1 Foster 101 | Pa. | 1873
The opinion of the court was delivered, March 24th 1873, by
When a vendor fails to comply with his contract the general rule for the measure of damages undoubtedly is, the difference between the contract and the market price of the article at the time of the breach. This is for the evident reason that the vendee can go into the market and obtain the article contracted for at that price. But when the circumstances of the case are such that the vendee cannot thus supply himself the rule does not apply, for the reason of it ceases: Bank of Montgomery v. Reese, 2 Casey 143. “It is manifest,” says Mr. Chief Justice Lewis, “ that this (the ordinary measure) would not remunerate him when the article could not be obtained elsewhere.” If an article of the same quality cannot be procured in the market, its market price cannot be ascertained, and we are without the necessary data for the application of the general rule. This is a contingency which must be considered to have been within the contemplation of the parties, for they must be presumed to know whether such articles are of limited production or not. In such a case the true measure is the actual loss which the vendee- sustains in his own manufacture, by .having to use an inferior article or not receiving the advance on his contract price upon any contracts which he had himself made in reliance upon the fulfilment of the contract by the vendor. We do not mean to say, that if he undertakes to fill his own contracts with an inferior article, and in consequence such article is returned on his hands, he can recover of his vendor, besides the loss sustained on his contracts, all the extraordinary .loss incurred by his attempting what was clearly an unwarrantable experiment.
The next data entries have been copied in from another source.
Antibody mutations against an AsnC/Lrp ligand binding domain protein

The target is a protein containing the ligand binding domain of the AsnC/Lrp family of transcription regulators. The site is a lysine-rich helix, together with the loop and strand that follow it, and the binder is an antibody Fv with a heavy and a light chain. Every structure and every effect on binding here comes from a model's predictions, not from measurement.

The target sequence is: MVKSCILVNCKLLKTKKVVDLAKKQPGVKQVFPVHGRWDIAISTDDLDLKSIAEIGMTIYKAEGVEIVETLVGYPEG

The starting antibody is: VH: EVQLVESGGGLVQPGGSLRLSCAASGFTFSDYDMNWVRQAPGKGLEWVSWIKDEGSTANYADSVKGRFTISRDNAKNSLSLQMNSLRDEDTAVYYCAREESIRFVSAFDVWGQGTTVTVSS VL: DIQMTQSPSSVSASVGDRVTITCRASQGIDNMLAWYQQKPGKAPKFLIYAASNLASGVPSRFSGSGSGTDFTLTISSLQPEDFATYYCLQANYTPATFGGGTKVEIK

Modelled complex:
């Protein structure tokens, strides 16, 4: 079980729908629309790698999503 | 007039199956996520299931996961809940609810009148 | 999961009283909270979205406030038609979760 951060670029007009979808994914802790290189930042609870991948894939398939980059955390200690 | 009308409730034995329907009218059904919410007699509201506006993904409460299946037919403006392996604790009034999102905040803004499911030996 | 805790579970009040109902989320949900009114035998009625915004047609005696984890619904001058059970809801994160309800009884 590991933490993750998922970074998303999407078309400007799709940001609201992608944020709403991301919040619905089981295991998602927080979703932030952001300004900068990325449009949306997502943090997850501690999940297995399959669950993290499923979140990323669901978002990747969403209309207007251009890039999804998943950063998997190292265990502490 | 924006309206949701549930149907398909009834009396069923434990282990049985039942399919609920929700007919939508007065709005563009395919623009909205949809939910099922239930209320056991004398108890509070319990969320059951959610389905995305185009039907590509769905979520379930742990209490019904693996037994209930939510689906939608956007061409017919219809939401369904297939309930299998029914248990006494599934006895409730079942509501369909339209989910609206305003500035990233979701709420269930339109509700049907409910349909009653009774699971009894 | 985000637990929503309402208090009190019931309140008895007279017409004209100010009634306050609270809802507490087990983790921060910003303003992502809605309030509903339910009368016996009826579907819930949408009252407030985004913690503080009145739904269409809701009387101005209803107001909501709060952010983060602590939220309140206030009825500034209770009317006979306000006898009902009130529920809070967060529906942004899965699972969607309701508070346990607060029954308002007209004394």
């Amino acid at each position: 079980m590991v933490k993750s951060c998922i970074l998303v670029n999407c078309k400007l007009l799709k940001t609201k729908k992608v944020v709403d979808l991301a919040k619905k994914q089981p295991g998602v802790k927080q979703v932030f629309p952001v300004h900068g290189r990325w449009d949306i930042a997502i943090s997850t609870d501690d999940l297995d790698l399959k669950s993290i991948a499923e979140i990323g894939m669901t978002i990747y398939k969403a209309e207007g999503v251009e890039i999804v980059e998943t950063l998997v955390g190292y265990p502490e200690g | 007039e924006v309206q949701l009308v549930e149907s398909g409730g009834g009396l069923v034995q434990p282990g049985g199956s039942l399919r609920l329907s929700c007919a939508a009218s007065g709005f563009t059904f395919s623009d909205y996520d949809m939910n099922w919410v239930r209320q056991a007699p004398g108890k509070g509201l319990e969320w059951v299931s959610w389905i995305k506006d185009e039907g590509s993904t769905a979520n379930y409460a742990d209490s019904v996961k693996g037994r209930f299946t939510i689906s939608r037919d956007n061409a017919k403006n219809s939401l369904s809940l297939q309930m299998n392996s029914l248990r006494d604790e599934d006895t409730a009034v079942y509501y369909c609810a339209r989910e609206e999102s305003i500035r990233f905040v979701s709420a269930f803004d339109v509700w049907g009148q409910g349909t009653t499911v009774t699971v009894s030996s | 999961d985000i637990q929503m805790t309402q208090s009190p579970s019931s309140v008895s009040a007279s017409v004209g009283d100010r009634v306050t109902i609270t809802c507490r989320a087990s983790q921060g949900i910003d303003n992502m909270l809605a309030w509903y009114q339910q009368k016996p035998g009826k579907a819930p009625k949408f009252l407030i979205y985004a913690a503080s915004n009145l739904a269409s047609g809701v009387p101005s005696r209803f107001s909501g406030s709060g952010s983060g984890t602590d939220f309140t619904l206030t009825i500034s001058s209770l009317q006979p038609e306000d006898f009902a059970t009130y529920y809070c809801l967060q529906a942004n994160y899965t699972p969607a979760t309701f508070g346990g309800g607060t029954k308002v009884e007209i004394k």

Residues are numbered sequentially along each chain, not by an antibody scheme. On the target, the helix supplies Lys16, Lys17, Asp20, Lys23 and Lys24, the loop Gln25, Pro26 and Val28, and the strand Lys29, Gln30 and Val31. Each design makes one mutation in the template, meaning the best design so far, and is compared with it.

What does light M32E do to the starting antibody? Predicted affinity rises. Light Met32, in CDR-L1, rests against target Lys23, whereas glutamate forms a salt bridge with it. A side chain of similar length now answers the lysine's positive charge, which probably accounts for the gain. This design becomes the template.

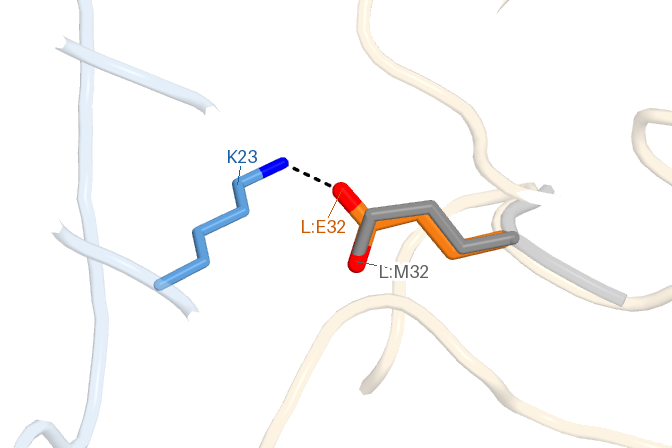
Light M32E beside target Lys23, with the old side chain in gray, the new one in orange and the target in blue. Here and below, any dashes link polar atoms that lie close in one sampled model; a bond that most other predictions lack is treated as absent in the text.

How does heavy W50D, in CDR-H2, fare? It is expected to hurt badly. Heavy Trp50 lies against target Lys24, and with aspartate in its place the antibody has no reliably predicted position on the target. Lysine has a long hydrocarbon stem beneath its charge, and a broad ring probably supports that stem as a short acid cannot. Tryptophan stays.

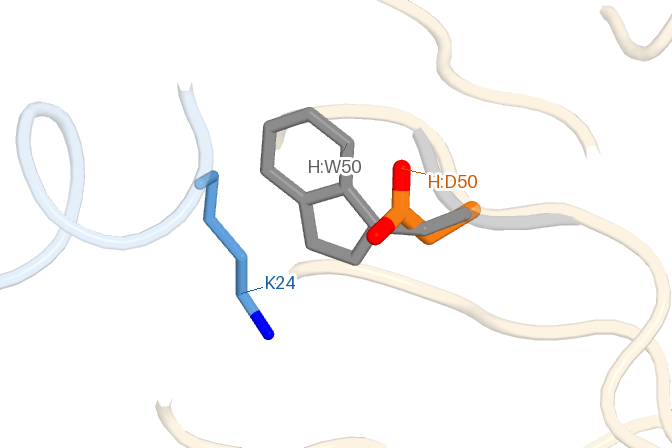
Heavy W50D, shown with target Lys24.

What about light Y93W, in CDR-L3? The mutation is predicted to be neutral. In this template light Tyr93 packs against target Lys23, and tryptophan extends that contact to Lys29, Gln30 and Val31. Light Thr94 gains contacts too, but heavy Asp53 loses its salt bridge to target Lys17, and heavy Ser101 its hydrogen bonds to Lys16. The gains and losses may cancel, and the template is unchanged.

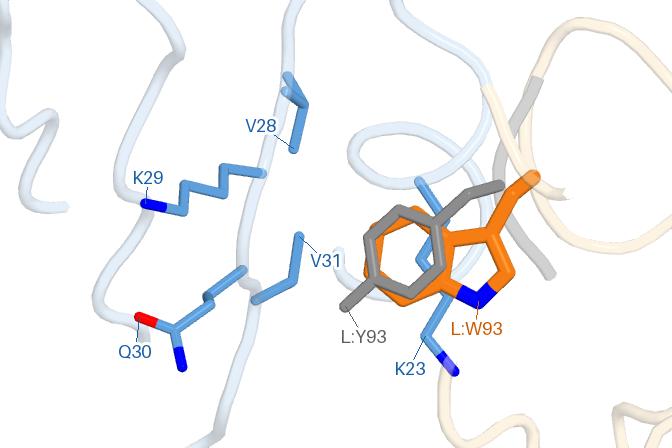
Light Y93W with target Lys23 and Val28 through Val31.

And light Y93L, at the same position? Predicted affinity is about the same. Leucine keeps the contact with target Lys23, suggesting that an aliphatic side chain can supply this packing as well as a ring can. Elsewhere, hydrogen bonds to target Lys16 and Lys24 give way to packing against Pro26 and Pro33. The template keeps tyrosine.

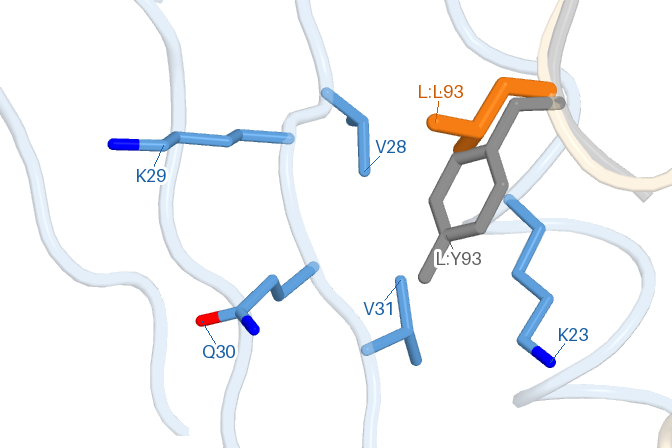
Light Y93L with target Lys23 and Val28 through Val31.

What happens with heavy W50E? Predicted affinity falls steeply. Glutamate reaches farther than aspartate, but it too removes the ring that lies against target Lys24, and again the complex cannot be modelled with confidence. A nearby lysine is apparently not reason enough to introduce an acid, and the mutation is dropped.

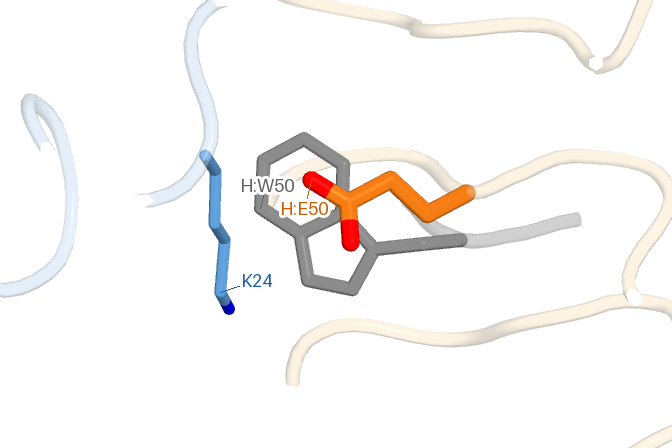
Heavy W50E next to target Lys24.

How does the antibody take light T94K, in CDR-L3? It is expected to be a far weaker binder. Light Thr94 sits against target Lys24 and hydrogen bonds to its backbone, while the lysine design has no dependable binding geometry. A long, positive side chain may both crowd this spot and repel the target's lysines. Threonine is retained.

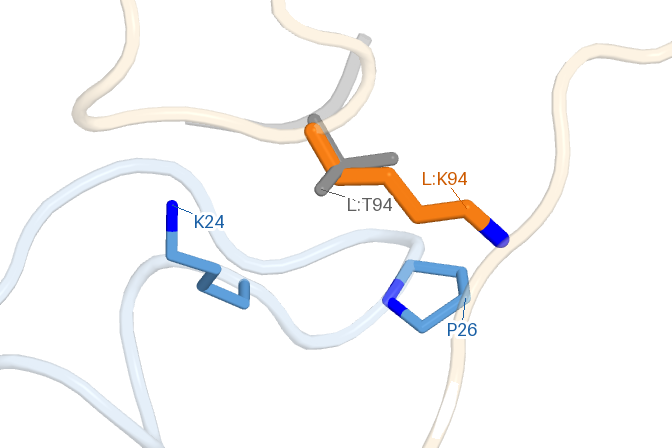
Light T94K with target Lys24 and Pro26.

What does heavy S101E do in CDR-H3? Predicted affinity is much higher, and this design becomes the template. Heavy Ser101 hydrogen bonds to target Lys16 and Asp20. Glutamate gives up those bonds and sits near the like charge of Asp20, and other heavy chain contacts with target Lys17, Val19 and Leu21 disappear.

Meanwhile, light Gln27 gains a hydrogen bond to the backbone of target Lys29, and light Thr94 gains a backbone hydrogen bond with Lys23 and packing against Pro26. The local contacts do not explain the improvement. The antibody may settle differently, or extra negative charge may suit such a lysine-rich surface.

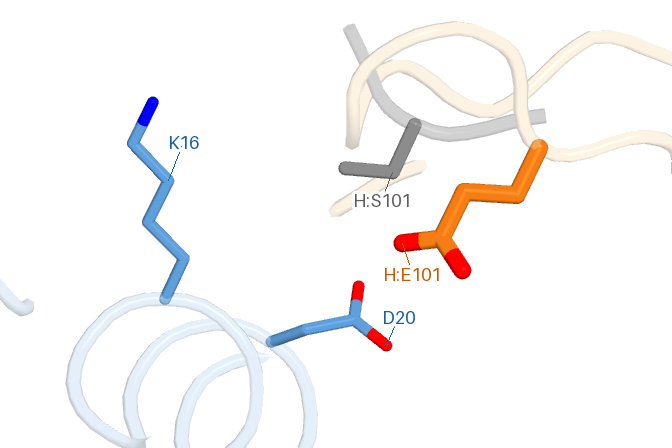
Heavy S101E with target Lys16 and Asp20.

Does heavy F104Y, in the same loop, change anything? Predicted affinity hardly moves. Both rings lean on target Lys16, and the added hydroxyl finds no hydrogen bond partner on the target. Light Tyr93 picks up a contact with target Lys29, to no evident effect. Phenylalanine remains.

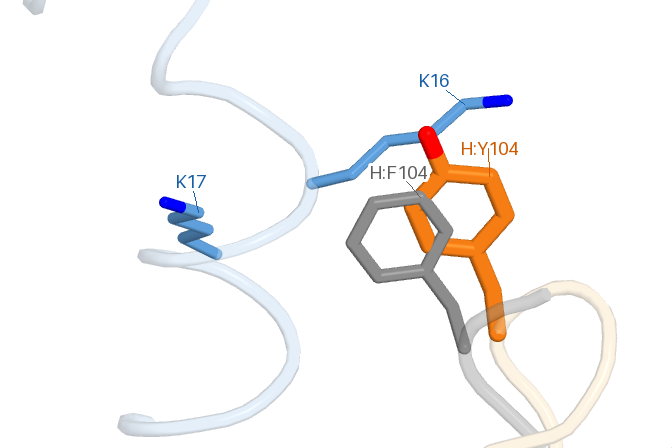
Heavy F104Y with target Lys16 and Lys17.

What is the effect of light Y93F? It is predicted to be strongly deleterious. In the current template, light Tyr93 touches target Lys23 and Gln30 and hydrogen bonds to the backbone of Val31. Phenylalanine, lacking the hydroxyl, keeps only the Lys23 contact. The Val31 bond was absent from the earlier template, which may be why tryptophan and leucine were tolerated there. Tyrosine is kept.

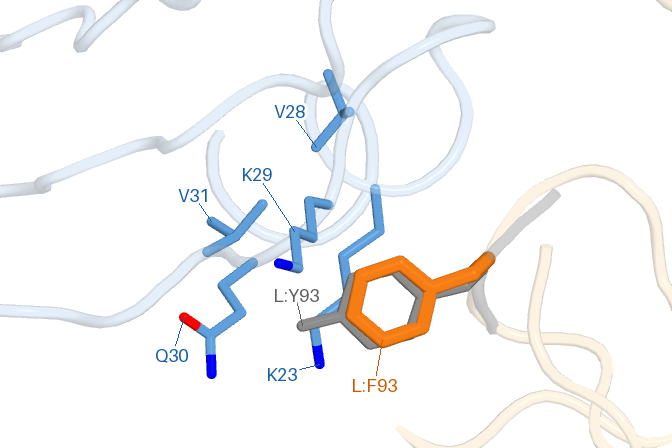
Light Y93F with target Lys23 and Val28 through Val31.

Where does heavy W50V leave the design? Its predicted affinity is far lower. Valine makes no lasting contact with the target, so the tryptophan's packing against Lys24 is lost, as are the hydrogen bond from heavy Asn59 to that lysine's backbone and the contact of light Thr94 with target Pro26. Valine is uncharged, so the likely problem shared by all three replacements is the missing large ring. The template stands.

His legitimate loss is the difference between the contract price he was to pay to his vendor and the price he was to receive. This is a loss which springs directly from the non-fulfilment of the contract. The affidavits of defence are not as full and precise upon this point as they might and ought to have been, but they state that the defendants below had entered into such contracts, and that they were unable to get the same quality of iron which the plaintiff had agreed to deliver, and this, we think, was enough to have carried the case to a jury.
Judgment reversed, and a procedendo awarded.